═════ PROVIDED RECORDS

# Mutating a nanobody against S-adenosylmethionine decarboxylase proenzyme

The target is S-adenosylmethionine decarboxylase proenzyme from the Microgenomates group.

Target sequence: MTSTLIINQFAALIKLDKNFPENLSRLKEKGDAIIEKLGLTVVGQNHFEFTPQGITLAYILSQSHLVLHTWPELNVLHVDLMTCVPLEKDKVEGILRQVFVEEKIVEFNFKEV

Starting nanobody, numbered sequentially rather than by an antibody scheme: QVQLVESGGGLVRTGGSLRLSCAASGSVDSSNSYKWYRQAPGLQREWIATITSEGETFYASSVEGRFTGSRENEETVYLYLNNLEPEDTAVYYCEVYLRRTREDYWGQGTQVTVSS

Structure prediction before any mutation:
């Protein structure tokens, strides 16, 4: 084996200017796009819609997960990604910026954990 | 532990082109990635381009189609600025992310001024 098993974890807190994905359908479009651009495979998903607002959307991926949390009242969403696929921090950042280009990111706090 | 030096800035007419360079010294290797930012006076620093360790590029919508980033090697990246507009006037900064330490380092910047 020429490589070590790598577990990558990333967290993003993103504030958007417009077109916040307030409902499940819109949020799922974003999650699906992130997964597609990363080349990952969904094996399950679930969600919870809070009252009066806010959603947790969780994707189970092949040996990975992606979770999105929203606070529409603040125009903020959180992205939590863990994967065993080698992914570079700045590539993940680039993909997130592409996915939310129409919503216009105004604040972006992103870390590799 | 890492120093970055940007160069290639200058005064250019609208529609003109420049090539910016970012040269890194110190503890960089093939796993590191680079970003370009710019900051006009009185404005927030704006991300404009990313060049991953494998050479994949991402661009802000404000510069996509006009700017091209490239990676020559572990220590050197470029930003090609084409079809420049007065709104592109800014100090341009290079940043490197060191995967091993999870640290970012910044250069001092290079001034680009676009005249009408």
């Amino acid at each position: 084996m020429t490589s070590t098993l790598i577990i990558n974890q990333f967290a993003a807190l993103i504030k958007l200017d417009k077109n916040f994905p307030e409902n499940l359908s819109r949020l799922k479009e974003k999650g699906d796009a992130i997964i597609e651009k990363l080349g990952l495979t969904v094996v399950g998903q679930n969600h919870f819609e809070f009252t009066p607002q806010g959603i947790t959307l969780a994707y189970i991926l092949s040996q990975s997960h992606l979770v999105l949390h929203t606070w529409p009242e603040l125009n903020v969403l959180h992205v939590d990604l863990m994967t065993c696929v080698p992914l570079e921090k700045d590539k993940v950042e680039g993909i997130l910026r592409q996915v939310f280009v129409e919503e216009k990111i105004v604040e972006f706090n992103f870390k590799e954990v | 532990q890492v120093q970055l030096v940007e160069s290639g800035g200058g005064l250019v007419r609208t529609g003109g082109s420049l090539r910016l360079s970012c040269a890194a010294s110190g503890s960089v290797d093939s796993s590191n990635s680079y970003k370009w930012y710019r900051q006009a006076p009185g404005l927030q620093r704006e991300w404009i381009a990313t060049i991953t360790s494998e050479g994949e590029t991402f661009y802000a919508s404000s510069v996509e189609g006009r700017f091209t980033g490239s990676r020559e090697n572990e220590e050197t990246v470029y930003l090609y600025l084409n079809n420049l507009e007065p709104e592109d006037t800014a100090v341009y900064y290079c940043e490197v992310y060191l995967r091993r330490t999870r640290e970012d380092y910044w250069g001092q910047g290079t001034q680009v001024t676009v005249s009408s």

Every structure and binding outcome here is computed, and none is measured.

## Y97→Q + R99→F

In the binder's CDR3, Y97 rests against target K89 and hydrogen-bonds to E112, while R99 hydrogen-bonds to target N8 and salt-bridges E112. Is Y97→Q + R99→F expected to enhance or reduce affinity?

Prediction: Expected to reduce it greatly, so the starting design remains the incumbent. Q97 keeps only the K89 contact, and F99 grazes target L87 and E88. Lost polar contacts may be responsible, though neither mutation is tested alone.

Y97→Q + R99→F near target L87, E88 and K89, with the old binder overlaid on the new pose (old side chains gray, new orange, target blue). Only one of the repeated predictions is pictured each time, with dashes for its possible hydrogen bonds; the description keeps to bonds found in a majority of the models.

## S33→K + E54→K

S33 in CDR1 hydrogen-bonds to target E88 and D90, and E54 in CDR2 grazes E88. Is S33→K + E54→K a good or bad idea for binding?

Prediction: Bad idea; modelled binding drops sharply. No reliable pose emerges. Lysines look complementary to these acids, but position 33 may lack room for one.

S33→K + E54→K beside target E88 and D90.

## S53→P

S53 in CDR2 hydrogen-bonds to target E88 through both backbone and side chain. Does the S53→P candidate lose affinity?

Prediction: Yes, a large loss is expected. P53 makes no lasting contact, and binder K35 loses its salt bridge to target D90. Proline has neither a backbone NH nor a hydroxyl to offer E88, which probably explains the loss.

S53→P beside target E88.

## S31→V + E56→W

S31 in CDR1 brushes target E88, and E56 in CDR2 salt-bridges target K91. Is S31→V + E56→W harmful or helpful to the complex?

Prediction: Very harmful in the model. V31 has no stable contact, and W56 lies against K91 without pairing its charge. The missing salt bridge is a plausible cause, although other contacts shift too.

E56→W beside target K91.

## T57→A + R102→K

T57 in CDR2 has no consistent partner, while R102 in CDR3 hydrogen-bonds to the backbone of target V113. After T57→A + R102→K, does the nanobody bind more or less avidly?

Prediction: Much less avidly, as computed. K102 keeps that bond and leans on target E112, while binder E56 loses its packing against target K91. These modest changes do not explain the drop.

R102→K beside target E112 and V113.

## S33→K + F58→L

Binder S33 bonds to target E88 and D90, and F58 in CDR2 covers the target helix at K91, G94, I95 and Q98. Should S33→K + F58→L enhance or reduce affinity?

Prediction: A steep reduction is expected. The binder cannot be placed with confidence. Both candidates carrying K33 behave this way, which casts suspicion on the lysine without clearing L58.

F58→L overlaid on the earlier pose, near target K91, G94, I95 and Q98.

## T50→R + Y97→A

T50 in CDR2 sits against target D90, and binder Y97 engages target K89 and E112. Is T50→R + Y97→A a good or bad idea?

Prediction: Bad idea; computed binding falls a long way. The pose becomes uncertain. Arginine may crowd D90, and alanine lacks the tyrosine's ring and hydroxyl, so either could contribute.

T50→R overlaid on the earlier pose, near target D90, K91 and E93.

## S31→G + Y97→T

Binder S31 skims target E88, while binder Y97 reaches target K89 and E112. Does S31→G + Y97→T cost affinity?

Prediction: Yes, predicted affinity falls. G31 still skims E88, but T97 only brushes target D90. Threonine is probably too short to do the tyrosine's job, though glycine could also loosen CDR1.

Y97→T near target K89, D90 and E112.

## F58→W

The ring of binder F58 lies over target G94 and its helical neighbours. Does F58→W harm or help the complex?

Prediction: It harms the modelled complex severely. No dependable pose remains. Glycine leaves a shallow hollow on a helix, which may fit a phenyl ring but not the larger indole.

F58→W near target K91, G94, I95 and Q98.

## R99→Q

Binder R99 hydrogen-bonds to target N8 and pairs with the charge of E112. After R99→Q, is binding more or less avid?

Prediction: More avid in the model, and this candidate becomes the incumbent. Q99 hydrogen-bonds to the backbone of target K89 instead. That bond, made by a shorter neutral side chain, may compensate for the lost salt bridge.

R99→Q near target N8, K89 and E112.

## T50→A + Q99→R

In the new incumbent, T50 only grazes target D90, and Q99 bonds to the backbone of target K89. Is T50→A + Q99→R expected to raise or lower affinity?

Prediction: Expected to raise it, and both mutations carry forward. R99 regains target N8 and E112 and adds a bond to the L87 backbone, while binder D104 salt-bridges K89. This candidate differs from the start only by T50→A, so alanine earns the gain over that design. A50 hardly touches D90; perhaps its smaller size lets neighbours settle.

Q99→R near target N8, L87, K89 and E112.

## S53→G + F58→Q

══════════

Copy every line in the data above that has the string "beside" in it.

S33→K + E54→K beside target E88 and D90.
S53→P beside target E88.
E56→W beside target K91.
R102→K beside target E112 and V113.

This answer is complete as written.